Il cuore del suo messaggio non risiedeva tanto nell'illusione di poter cambiare le convinzioni degli avversari, quanto piuttosto nel mettere in discussione la validità di tali convinzioni. Lincoln non si limitava a chiedere se le convinzioni fossero moralmente giustificabili, ma invitava anche a riflettere se fossero veramente radicate nel cuore delle persone o se fossero il risultato della paura del giudizio altrui. La sua domanda implicita era: "Le vostre convinzioni sono davvero così profonde, o sono il prodotto della paura di essere stigmatizzati come disonorevoli?"

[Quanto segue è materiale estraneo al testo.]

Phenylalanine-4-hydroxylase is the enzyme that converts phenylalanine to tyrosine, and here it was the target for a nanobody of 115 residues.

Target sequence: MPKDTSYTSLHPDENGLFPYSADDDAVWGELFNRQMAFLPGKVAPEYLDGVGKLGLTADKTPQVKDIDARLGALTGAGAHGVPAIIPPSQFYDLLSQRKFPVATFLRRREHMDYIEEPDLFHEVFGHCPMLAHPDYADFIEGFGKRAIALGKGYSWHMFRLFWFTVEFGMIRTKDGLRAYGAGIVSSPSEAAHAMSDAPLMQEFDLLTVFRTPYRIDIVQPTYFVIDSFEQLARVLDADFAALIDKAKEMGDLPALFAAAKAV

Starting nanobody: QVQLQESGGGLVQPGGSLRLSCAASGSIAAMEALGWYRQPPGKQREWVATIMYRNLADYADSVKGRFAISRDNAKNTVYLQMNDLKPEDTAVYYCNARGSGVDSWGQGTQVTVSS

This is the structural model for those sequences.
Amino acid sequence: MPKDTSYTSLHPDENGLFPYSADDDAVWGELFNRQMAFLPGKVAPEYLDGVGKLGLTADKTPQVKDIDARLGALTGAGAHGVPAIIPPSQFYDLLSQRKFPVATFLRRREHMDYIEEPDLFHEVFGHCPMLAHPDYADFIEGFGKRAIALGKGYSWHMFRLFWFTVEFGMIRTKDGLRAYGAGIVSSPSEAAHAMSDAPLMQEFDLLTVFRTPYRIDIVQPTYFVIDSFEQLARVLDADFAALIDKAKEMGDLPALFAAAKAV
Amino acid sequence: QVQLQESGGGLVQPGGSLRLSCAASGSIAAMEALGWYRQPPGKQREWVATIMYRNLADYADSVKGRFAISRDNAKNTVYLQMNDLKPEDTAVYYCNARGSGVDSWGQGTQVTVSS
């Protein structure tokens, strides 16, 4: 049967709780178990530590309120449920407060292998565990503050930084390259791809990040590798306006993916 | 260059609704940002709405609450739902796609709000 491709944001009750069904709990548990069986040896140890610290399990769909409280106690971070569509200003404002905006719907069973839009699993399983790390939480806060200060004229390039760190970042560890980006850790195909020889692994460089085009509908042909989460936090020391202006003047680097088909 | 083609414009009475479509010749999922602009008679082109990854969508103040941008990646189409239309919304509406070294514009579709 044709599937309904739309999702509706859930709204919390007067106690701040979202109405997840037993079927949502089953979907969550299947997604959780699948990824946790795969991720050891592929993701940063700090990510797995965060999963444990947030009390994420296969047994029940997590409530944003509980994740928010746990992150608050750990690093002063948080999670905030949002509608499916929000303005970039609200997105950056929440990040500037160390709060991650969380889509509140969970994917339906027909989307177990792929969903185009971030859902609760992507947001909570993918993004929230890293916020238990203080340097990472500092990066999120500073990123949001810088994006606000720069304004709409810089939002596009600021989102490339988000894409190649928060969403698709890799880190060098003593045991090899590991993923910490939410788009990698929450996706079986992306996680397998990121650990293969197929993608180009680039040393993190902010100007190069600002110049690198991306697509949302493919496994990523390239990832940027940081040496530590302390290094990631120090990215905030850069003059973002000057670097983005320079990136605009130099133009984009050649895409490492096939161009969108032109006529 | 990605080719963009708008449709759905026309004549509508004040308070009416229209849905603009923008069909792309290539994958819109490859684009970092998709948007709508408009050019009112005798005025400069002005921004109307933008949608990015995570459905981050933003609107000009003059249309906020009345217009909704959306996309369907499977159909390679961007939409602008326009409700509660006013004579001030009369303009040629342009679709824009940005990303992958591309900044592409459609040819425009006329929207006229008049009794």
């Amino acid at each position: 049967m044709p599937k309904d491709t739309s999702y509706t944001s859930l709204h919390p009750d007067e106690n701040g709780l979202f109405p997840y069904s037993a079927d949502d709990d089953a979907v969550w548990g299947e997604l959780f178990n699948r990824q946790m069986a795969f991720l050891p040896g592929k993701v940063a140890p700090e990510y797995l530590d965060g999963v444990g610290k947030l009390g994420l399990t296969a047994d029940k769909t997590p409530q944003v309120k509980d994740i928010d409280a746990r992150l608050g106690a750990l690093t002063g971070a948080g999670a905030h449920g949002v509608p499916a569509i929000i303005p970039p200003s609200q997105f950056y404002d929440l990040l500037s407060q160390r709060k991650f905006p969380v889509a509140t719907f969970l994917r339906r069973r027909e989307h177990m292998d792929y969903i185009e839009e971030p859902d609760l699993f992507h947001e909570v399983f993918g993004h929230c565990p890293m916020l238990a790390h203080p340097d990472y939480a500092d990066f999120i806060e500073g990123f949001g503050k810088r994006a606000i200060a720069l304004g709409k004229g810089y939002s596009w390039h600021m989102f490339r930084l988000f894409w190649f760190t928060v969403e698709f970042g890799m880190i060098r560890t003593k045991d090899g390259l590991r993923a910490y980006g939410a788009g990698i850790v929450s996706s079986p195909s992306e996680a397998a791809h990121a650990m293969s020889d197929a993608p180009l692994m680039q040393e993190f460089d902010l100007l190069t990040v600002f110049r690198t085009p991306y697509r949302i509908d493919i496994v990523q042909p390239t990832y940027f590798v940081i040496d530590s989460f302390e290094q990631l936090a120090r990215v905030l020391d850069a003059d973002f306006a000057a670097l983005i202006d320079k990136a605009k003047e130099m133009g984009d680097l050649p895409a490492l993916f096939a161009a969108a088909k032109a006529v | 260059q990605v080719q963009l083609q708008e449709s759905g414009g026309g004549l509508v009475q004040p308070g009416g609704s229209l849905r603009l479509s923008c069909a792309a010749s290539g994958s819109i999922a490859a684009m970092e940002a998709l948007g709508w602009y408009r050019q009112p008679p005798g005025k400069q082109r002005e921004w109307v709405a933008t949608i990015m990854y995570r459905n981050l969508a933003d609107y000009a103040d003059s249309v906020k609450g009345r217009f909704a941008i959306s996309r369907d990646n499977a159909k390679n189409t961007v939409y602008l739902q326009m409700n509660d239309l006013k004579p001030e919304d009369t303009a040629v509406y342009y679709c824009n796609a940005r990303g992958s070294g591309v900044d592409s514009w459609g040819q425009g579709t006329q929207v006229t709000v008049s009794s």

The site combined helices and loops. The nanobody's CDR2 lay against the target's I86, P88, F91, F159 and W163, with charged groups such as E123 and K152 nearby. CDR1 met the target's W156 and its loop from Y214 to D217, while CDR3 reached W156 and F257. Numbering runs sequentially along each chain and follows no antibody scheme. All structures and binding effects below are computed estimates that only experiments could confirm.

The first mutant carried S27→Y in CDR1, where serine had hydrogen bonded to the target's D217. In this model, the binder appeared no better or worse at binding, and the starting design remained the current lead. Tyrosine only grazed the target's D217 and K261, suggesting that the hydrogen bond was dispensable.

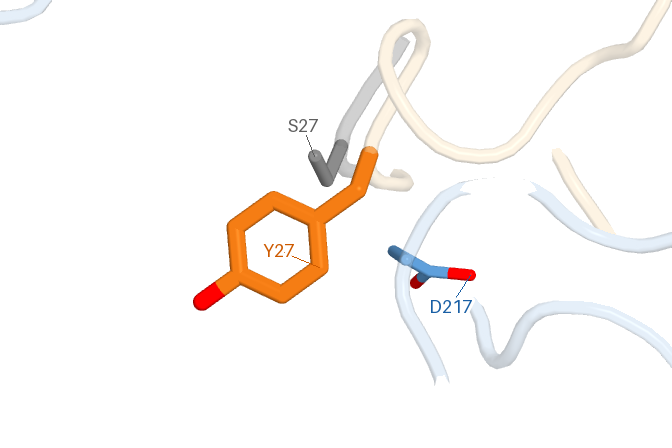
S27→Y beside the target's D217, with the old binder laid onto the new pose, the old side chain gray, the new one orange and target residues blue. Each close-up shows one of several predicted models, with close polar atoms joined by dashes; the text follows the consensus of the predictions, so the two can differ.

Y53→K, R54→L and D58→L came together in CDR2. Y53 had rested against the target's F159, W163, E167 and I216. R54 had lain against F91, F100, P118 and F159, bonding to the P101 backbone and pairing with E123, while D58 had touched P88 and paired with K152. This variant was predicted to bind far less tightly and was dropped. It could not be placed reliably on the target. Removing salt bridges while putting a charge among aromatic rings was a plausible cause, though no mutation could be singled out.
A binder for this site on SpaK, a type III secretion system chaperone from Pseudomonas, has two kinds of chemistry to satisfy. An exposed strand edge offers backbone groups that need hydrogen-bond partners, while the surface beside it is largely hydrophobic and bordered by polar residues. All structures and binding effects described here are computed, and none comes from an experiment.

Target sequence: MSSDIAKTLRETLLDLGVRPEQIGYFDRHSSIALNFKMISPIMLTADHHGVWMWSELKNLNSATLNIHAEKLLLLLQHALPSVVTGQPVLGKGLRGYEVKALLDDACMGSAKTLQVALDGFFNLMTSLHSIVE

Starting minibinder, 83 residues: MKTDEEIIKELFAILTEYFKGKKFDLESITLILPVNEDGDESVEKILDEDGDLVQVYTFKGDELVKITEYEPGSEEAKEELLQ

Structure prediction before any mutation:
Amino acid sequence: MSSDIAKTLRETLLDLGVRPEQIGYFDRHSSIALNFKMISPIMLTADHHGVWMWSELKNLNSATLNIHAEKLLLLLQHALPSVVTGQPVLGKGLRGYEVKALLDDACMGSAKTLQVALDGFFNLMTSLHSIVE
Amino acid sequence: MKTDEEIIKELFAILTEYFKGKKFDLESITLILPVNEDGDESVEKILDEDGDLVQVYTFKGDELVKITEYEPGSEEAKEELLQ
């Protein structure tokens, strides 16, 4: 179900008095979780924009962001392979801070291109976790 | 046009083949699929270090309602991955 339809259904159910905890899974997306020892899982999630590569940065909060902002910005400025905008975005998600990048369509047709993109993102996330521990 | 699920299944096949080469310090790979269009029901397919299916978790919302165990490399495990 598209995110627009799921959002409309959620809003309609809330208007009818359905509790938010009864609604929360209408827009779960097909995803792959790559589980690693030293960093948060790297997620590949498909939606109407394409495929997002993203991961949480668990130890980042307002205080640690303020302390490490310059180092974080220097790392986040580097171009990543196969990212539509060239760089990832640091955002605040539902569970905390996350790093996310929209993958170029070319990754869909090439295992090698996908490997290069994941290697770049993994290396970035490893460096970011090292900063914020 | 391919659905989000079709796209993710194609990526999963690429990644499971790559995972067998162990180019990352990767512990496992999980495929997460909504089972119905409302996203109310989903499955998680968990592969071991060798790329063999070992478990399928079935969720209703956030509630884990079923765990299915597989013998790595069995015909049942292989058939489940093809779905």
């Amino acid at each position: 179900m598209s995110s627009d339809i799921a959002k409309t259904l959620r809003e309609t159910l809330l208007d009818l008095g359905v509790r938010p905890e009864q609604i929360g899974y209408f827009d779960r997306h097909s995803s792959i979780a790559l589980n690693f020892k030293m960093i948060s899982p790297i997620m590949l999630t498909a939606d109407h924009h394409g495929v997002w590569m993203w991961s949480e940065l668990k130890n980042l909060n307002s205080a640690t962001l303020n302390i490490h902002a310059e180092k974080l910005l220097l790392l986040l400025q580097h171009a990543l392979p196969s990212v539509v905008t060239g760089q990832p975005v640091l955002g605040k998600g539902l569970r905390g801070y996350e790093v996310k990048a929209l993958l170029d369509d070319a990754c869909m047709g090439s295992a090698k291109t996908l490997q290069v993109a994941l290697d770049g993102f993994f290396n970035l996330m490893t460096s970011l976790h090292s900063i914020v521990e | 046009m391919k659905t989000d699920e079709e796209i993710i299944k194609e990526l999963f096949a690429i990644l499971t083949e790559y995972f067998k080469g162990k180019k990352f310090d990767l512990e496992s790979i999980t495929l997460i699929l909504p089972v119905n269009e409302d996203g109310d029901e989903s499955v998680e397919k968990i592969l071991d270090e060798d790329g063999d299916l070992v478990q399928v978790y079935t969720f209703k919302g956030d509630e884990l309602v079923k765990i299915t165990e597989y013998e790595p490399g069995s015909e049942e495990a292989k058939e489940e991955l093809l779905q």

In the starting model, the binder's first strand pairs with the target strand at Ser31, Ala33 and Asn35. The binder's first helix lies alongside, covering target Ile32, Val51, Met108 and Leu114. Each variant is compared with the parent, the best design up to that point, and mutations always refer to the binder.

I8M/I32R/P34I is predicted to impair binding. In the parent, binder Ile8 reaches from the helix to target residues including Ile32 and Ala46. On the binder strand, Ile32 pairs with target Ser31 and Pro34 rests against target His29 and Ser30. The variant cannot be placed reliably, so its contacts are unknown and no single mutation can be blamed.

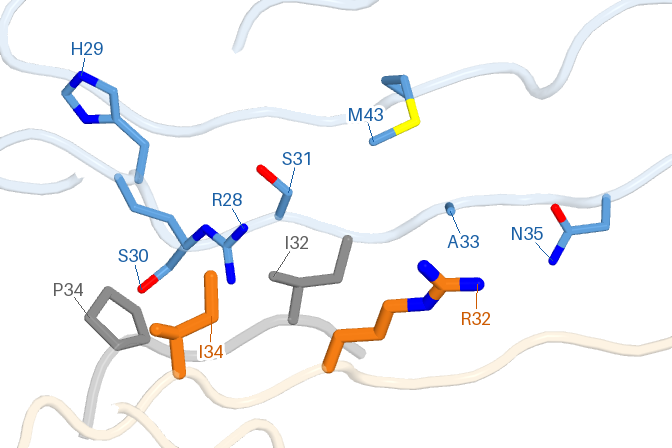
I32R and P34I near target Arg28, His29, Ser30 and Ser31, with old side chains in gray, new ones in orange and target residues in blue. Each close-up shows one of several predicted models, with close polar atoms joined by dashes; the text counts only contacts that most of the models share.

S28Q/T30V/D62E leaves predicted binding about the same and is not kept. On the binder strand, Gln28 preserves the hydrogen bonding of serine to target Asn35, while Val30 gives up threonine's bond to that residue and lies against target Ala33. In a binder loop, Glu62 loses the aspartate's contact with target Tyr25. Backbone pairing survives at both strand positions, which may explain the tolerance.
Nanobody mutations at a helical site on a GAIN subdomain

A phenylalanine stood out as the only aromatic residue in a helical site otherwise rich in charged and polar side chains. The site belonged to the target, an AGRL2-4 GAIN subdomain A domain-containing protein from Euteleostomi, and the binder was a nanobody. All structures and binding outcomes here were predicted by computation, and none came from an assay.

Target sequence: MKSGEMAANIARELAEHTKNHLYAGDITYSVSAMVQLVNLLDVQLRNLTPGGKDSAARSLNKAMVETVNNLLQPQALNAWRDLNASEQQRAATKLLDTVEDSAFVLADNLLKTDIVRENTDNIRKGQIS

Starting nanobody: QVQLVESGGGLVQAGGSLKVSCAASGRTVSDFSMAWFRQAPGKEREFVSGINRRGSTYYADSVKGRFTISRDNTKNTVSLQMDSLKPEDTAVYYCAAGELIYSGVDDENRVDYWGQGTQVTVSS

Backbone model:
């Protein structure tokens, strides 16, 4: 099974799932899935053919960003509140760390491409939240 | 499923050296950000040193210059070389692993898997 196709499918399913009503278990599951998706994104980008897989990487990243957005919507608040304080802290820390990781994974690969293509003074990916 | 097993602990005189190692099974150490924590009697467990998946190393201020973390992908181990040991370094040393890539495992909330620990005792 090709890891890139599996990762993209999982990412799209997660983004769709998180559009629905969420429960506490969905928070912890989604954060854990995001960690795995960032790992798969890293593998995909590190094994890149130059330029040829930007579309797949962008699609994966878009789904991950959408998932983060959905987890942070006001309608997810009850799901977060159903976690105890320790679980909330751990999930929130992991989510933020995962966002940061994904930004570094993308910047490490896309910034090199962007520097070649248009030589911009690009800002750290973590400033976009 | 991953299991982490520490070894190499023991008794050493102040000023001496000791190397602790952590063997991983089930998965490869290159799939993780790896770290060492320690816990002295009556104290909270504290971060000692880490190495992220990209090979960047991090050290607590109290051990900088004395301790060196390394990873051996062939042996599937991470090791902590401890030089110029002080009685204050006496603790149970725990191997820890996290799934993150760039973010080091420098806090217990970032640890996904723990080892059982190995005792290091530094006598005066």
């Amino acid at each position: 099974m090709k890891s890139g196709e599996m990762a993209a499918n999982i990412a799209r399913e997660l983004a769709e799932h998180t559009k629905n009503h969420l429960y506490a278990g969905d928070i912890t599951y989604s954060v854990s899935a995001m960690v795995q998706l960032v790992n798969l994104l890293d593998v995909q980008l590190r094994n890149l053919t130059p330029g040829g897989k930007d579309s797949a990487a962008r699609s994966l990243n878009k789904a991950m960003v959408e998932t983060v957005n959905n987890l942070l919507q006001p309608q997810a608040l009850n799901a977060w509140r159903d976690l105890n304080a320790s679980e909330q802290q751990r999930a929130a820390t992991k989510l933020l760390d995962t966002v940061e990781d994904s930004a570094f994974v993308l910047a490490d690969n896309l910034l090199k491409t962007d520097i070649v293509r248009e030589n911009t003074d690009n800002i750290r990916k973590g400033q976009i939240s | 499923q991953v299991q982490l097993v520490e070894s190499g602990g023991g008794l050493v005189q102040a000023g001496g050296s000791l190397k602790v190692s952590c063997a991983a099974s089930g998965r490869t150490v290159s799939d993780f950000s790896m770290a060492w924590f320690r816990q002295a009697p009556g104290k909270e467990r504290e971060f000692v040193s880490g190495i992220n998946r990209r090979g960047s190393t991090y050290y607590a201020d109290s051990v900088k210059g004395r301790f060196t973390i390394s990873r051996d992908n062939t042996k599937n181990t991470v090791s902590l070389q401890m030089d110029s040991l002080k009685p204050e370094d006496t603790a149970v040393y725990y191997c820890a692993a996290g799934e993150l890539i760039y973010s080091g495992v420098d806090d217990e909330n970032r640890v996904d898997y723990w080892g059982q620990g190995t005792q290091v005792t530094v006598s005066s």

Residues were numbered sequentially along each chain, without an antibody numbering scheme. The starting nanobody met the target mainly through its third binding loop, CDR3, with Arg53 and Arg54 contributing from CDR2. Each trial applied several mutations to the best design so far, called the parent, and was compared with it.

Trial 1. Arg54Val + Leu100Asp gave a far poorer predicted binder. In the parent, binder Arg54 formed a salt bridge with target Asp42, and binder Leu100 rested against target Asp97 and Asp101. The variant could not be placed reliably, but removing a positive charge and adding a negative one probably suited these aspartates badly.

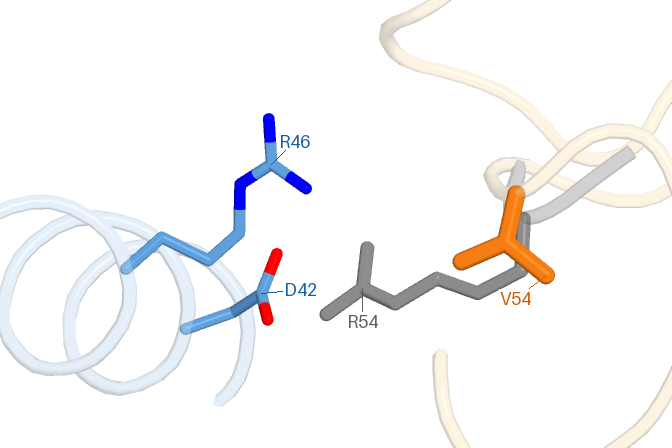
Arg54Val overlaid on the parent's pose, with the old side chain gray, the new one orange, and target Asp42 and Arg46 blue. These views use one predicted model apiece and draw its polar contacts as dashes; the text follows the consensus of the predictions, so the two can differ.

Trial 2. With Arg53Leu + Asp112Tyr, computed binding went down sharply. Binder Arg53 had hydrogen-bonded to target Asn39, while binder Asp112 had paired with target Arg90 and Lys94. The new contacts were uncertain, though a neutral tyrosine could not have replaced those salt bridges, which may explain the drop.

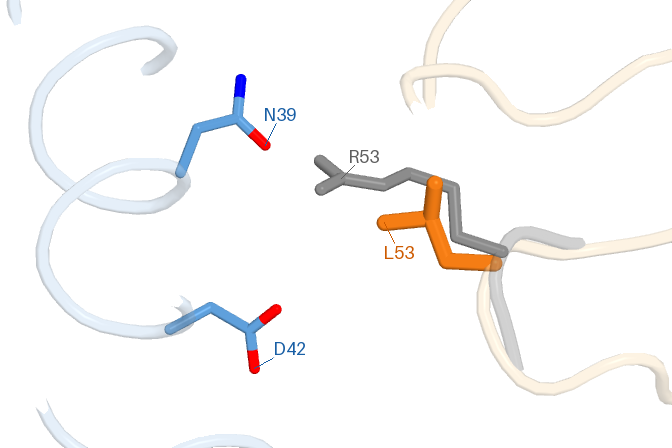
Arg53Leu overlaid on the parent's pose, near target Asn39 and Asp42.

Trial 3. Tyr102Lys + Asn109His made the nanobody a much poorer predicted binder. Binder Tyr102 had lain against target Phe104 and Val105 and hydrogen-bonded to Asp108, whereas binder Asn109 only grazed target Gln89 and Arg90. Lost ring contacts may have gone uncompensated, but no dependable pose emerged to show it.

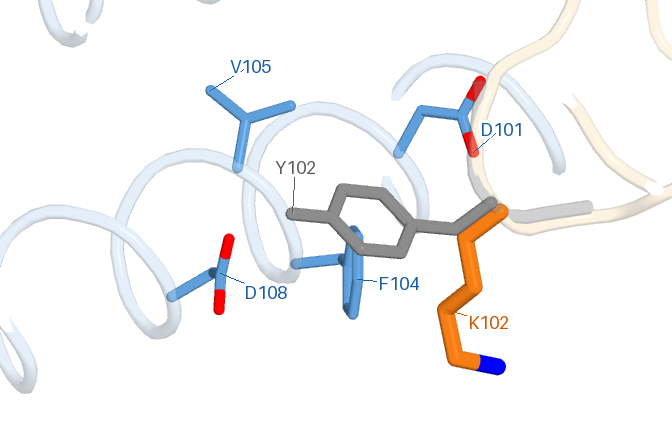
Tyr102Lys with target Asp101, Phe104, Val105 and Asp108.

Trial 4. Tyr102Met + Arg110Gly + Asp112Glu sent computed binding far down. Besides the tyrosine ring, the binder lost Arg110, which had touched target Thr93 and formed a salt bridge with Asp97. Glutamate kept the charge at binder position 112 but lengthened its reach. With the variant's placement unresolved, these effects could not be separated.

Nonostante la sua strategia di dialogo non abbia avuto il successo sperato, Lincoln non si è mai arreso all'idea di una politica puramente conflittuale. Anche nelle sue ultime parole, nella sua Prima Inaugurazione, cercava un'idea di pace e riconciliazione, appellandosi alle "migliori angeli della nostra natura", pur consapevole che la guerra civile stava per esplodere. L'approccio che proponeva era semplice: riconoscere i torti da entrambe le parti e cercare di non ricorrere alla violenza o alla vendetta come strumento di risoluzione. Tuttavia, questo tentativo di conciliazione è stato frainteso nel Sud, che ha interpretato la sua offerta come un atto di ostilità.

Il messaggio di Lincoln, però, non riguardava solo la riconciliazione tra Nord e Sud, ma una riflessione profonda sulla moralità delle azioni di ciascuna parte. La sua Seconda Inaugurazione, pur celebre per la sua capacità di trasmettere una visione di perdono, non rinunciava alla forza della giustizia. "Se Dio vorrà che la guerra continui", affermava, "fino a quando ogni goccia di sangue versata con la frusta non sarà pagata da una goccia di sangue versata con la spada", indicando come la guerra fosse, in ultima analisi, il risultato di una colpa condivisa da tutte le parti coinvolte.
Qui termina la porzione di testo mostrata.